The metadata pertaining to survey data would include definitions of the concepts purportedly collected, the wording and sequence of the questions asked to elicit data supporting those concepts, how such data are classified, a definition of the units being measured, the time the data apply to, the sampling methodology, and so forth. So a record in a labour force survey would include data like 'Dwelling id', 'Household number', 'Person number', 'State' or other geographic indicators, 'Sex of person', 'Age of person in years', 'Marital status of person', 'Labour force status of person', 'Hours actually worked by person during reference period', 'Hours usually worked by person', 'Status in employment of person in main job', 'Occupation of person in main job', 'Industry of person in main job', additional comparable fields for second, third, fourth... jobs, 'Duration of unemployment of person', etc. The metadata for records like that would name and define each field, stipulate its length and the type of characters allowed, and associate it with any relevant classification. The classification could be quite simple. A classification of 'Sex of person' might look like this:
0    Undetermined
1    Female
2    Male
3    Other
while classifications of 'Occupation' and 'Industry' fill large tomes. Sometimes, of course, a number is just a number, 'Age in years', for example. But even these can be classified by grouping them into ranges. For the record, it's never a good idea to collect age in ranges, as that can make it impossible to compare the data with other data collected or output in different ranges. So if you are interested in the population aged 18-22 years, for example, and ask respondents whether they are in that range, you could never compare your data with data collected in standard age ranges: 15-19, 20-24... If you're developing a survey, I urge you to collect age last birthday in single years.

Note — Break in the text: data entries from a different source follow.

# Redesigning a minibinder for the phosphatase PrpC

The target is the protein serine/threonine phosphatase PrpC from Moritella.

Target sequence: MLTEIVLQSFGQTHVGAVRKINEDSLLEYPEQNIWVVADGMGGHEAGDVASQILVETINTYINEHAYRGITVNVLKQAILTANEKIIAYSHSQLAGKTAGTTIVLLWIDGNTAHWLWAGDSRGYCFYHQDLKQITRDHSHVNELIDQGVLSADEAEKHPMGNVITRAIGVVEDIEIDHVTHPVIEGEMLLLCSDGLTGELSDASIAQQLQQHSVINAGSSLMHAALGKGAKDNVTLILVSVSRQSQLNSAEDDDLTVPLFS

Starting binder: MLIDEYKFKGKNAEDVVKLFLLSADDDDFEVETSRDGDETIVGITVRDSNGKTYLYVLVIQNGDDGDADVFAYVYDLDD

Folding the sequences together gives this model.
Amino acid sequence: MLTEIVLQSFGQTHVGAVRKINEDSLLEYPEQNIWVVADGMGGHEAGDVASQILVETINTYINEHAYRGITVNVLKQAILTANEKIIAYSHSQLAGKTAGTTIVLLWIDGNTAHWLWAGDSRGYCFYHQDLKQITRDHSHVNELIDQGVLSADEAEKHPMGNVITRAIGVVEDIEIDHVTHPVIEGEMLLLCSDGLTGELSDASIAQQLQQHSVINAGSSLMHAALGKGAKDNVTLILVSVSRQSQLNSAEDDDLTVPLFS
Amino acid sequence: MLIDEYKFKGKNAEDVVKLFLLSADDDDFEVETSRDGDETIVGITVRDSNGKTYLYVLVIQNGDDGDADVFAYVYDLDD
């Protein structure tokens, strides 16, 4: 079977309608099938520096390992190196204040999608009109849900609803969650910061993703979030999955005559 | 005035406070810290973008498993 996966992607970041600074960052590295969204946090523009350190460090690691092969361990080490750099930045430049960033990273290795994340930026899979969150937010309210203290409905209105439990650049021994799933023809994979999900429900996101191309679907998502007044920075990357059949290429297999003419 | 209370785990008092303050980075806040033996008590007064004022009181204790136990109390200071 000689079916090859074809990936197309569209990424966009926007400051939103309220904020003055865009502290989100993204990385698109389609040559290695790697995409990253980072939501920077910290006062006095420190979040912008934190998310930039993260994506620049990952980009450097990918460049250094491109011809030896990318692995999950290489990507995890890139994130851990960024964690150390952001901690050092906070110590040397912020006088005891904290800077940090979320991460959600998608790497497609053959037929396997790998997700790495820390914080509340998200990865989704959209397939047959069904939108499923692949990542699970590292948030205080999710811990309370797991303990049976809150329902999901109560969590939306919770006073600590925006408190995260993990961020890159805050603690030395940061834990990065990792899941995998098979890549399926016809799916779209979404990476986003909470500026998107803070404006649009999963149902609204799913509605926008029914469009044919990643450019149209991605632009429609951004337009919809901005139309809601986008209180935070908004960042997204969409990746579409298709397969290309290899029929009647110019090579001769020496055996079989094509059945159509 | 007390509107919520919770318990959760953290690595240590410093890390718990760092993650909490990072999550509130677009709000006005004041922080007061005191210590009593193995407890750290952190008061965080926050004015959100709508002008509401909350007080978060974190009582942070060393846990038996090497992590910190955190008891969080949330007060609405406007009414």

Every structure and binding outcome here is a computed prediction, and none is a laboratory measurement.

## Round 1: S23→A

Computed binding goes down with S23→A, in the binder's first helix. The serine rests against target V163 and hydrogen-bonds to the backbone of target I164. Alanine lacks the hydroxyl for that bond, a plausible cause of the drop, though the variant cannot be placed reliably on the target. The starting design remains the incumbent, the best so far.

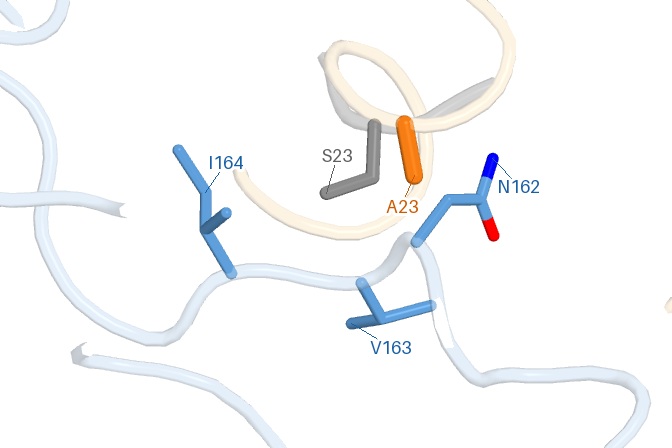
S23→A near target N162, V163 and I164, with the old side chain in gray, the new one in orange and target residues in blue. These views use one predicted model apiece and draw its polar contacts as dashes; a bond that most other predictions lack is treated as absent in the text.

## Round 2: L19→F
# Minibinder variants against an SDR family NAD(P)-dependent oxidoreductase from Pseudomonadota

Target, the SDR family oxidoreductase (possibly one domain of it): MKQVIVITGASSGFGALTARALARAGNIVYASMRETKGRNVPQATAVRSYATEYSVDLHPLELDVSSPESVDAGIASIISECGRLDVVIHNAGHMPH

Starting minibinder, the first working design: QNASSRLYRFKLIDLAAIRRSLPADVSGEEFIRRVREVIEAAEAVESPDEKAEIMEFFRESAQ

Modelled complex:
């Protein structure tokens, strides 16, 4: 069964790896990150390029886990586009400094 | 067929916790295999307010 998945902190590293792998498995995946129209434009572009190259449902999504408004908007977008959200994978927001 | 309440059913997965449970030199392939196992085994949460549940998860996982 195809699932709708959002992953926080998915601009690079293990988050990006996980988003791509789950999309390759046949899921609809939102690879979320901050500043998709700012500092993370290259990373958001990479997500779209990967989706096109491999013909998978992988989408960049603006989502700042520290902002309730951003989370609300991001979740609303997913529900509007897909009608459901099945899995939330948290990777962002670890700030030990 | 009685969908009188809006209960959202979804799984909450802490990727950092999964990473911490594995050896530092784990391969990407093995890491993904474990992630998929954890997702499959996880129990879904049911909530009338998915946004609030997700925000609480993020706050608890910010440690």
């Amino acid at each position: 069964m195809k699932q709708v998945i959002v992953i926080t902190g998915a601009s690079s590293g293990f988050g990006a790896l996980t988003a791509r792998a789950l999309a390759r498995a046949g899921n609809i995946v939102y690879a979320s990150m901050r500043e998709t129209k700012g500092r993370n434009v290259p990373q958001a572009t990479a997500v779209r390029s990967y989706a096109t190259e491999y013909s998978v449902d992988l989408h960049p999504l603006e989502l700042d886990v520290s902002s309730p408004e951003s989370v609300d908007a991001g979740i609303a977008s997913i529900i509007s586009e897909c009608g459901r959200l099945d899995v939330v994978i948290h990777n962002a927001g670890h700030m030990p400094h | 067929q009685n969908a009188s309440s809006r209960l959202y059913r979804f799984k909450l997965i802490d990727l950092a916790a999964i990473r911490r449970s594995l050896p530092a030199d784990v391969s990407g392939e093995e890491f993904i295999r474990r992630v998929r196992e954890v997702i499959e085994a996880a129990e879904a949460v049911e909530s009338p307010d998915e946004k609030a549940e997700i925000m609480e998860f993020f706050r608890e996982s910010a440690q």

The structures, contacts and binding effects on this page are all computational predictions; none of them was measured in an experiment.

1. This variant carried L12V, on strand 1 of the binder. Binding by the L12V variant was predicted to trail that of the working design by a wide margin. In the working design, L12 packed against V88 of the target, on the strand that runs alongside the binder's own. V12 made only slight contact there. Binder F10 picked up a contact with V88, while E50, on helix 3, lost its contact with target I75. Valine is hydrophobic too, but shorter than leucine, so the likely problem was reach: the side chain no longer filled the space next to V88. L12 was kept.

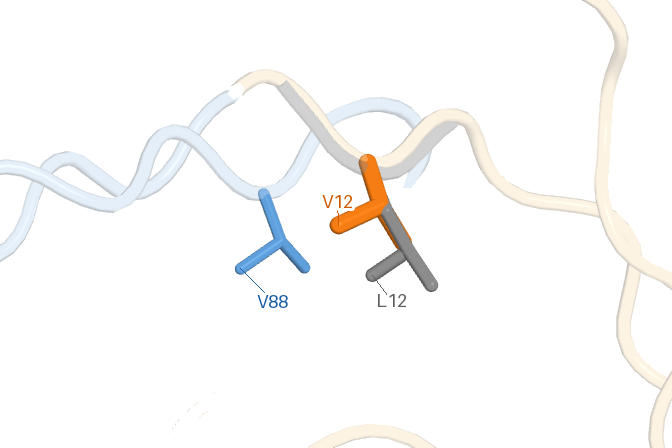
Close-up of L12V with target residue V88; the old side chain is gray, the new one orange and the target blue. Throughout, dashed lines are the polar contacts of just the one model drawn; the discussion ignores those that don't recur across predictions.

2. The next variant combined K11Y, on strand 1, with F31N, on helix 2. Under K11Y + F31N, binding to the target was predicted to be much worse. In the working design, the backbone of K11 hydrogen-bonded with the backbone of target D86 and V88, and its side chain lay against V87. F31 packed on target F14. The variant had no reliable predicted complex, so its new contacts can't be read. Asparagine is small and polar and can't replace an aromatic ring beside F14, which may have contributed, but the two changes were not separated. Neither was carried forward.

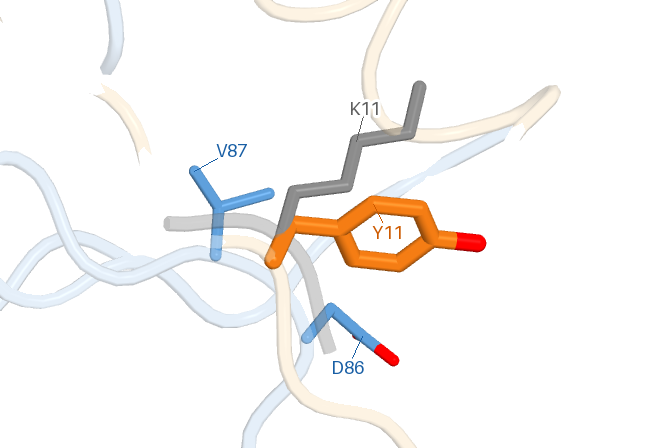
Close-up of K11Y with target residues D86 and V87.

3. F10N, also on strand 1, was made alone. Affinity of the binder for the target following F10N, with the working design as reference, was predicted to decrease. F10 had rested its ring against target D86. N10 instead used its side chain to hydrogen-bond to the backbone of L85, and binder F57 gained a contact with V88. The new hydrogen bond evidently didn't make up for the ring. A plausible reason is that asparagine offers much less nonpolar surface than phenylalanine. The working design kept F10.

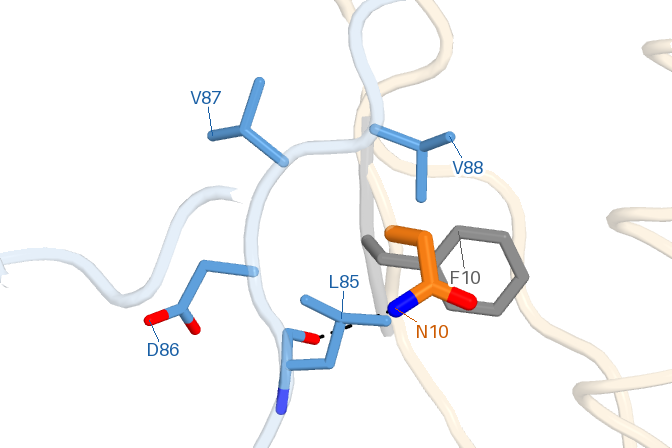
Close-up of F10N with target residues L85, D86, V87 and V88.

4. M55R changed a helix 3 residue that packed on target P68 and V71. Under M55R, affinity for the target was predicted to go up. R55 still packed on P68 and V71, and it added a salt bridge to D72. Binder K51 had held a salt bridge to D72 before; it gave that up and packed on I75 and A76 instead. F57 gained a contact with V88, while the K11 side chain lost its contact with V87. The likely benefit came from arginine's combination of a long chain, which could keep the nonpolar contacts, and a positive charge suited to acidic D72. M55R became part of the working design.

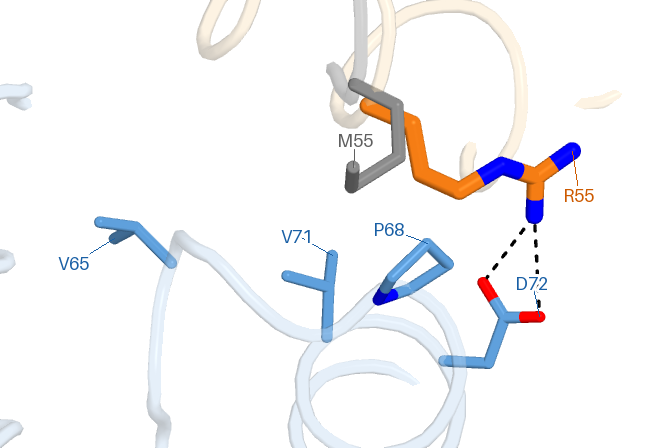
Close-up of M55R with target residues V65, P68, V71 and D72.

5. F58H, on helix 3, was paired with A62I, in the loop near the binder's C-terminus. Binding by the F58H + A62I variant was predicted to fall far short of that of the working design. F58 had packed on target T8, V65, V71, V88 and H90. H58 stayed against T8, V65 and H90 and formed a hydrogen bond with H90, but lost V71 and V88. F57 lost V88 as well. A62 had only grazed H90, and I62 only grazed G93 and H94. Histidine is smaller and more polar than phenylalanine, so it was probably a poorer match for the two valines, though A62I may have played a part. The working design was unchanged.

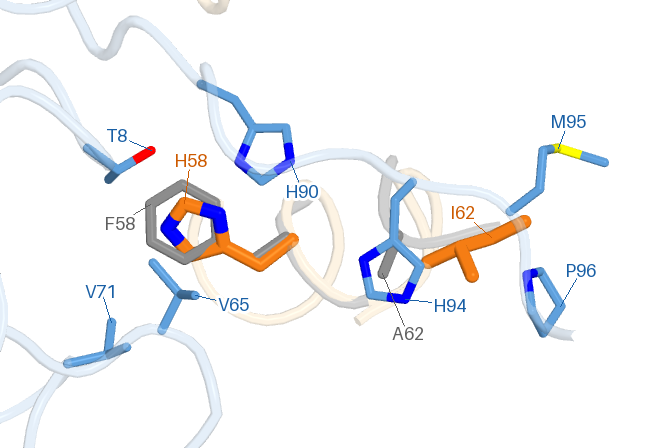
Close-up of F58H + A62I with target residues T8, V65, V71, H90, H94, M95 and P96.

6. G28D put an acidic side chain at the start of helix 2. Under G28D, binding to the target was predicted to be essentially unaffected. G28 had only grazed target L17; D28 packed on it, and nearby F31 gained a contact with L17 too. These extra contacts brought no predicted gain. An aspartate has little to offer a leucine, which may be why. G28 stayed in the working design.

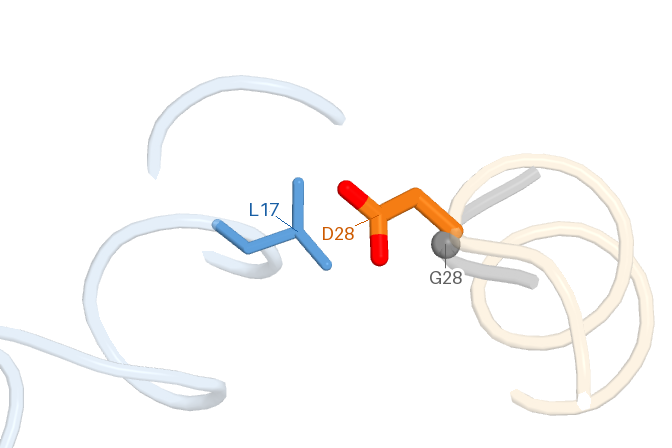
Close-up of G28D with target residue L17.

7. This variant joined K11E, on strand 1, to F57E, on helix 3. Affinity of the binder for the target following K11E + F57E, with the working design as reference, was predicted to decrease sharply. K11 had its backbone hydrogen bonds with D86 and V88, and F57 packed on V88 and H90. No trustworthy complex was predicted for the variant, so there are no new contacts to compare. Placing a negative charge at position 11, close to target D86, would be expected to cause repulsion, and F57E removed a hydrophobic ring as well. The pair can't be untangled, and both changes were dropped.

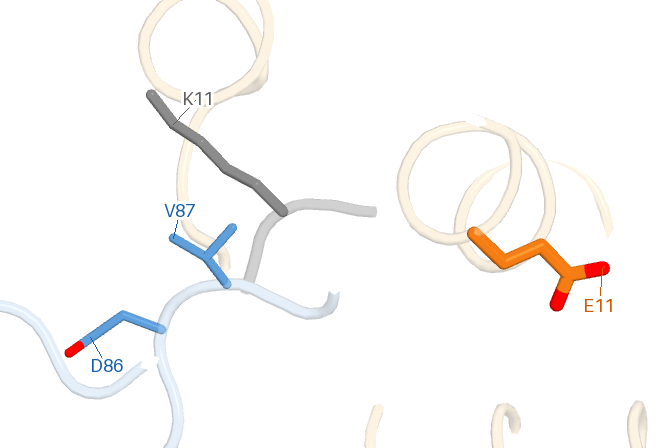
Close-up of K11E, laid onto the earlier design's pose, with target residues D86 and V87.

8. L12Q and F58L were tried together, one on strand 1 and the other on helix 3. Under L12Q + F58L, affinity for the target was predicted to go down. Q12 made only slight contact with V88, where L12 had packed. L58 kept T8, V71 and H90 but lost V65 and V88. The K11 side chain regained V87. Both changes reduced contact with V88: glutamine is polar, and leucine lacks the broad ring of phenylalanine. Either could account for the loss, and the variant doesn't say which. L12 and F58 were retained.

To digress, it's worth pointing out that there's more than one way to define a concept. For most purposes – when defining a word, for example - it's probably best to identify the core of the concept and acknowledge that speakers will vary in how far from that core something can be before they'll call it something else. When defining statistical concepts, however, it's crucial to demarkate the outline of the concept so that there is little or no possibility of ambiguity. Each unit either fits into a category or not. I hasten to add that statisticians are not always as careful as they need to be about defining terms and that standard definitions may not accurately reflect the concept as it is actually collected.

Similarly, not all classifications are the same. In a statistical classification, categories have to be defined to be mutually exclusive so that every unit in the population to be enumerated fits into one and only one category. And the classification must be exhaustive, so there's a category to accommodate every unit to be classified, even if the category is just 'Other'. Again, not all statistical classifications are entirely 'fit for purpose' or even internally coherent. And even when they are, they are often applied in contexts they were not designed for. So a classification of industries, for instance, that may (or may not) be perfectly serviceable in classifying the commodities each industry produces can obscure similarities and differences among industries when applied to workplace safety. 'Agriculture, forestry and fishing' captures the industries that produce food and timber, but the hazards encountered in abalone diving are quite different to those in the dairy cattle farming industry, which in turn might be similar to those in the beef cattle farming industry.

Finally, a generalisation like 'The mean number of completed calls originating from phones within the 50 states is 7.8 per day' is not really metadata. It's just another way of presenting the data. The applicable metadata would include definitions of 'Completed call' (including or excluding SMS, etc.) and 'Within the 50 states' (including or excluding diverted calls, global roaming, etc.).